_What you need to do:_ As you look over the data below, please find each line where the word "glutaredoxin" appears, then copy it.

--------------------

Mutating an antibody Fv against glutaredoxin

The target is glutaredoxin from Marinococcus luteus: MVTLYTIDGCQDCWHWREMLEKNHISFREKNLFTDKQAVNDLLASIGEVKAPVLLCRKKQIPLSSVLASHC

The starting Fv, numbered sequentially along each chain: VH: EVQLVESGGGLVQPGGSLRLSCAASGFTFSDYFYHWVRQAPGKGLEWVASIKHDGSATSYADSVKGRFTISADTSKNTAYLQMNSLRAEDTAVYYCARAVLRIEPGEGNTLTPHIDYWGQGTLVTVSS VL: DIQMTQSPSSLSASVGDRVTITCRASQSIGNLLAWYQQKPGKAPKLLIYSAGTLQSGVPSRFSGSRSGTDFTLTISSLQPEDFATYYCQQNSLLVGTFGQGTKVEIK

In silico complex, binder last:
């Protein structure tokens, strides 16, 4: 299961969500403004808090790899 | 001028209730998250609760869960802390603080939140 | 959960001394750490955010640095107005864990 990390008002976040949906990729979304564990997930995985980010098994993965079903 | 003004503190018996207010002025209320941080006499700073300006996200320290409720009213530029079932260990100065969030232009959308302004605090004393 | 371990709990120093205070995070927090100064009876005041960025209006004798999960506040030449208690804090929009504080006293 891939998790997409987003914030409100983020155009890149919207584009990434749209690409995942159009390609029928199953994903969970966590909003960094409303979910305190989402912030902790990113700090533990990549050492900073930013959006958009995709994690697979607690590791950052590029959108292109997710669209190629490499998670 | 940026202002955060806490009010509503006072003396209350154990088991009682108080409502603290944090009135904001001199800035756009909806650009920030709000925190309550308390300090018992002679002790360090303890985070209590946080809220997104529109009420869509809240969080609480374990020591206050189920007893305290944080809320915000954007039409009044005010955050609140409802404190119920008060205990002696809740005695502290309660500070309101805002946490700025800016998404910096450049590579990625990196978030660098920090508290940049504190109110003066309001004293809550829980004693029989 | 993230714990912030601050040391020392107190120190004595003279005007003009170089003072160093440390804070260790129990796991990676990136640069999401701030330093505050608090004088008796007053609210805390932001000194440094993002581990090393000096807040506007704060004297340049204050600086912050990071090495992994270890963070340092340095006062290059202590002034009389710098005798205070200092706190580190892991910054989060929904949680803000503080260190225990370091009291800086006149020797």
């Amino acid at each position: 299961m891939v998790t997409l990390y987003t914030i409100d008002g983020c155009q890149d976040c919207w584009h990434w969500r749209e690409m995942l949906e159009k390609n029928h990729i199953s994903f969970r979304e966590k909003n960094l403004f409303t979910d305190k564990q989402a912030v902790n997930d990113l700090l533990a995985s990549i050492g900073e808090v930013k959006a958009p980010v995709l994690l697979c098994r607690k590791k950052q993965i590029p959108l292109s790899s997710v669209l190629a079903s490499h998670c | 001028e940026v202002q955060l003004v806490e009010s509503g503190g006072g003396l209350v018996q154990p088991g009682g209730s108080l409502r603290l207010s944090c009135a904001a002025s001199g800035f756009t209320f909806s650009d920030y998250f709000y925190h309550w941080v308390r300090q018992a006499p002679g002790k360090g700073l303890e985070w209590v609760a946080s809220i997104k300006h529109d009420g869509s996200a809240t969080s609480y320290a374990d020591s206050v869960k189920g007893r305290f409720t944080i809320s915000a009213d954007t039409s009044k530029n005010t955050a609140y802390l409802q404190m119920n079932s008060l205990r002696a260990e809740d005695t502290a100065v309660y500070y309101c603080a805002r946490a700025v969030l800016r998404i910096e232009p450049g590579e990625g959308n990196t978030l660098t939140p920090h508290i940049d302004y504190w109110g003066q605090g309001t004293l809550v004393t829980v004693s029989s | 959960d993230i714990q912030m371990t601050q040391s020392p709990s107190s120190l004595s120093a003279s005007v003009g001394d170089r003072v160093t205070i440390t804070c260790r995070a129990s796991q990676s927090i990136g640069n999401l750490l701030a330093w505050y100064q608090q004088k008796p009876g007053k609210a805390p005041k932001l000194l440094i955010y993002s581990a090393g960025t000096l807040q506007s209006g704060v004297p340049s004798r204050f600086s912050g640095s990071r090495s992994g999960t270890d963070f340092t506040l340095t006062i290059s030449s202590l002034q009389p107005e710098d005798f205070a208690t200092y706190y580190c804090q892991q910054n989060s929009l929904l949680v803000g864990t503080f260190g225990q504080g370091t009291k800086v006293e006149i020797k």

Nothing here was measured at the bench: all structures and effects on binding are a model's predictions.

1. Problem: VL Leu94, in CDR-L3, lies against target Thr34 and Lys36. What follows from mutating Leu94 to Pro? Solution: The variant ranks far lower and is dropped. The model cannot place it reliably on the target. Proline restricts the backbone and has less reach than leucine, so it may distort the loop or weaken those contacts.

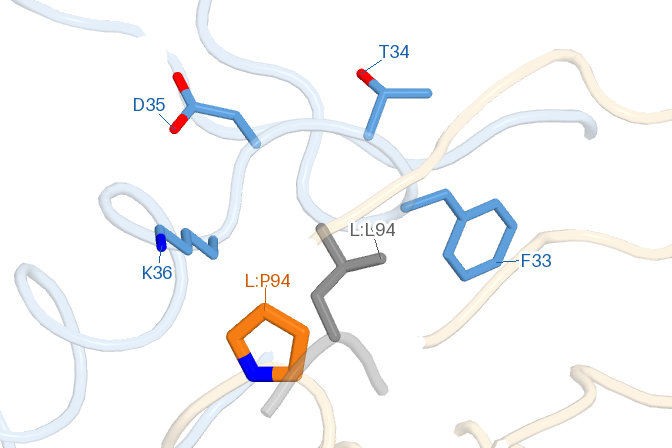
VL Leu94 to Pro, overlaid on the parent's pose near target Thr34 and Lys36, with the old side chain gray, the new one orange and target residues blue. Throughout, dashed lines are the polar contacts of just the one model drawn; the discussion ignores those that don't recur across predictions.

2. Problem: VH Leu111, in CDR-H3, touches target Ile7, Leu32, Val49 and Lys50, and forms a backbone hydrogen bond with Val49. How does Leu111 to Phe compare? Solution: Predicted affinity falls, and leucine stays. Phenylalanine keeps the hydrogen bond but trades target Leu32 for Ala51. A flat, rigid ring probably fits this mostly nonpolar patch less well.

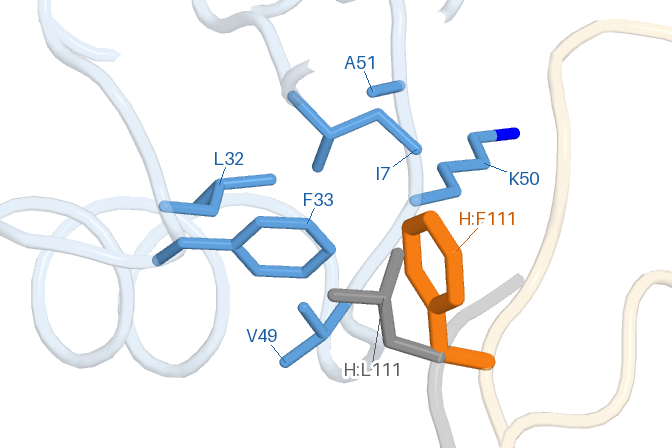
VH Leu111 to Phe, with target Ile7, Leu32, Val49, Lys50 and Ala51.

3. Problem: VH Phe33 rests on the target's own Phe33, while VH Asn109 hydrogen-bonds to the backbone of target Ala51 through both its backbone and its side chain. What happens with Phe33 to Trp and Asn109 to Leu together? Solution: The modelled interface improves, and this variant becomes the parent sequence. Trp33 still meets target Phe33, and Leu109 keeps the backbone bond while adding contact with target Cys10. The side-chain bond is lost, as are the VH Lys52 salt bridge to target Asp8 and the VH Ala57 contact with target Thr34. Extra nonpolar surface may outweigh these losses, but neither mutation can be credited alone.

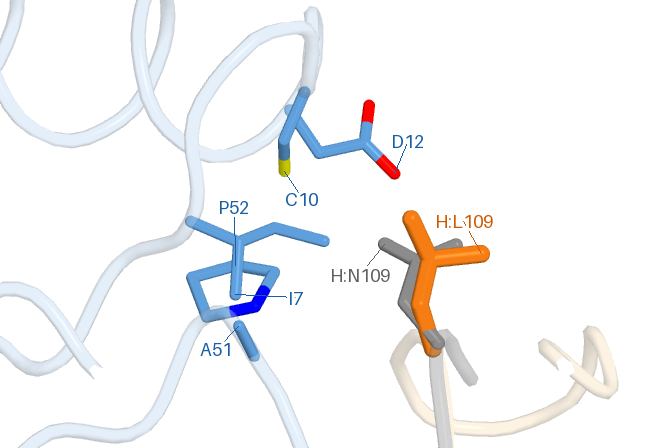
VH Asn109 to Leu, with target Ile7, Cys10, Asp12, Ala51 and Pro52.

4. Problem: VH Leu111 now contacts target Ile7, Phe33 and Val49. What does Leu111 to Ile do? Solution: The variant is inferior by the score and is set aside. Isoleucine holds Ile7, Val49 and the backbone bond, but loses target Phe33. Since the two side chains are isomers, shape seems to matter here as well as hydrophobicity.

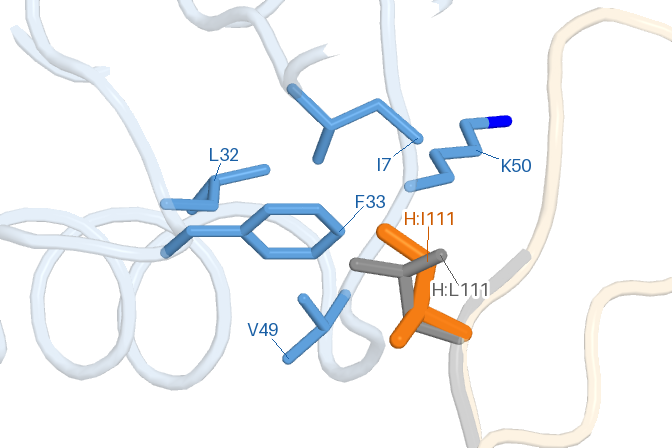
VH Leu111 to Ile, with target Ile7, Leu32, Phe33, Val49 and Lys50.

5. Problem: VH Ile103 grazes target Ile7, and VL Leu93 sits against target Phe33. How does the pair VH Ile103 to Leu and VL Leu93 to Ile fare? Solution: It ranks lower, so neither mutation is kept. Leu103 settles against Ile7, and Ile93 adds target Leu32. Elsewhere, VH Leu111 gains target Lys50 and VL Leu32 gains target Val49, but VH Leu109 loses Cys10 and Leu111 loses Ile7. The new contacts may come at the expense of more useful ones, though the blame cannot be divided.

--------------------

_Answer to this task:_
Mutating an antibody Fv against glutaredoxin
The target is glutaredoxin from Marinococcus luteus: MVTLYTIDGCQDCWHWREMLEKNHISFREKNLFTDKQAVNDLLASIGEVKAPVLLCRKKQIPLSSVLASHC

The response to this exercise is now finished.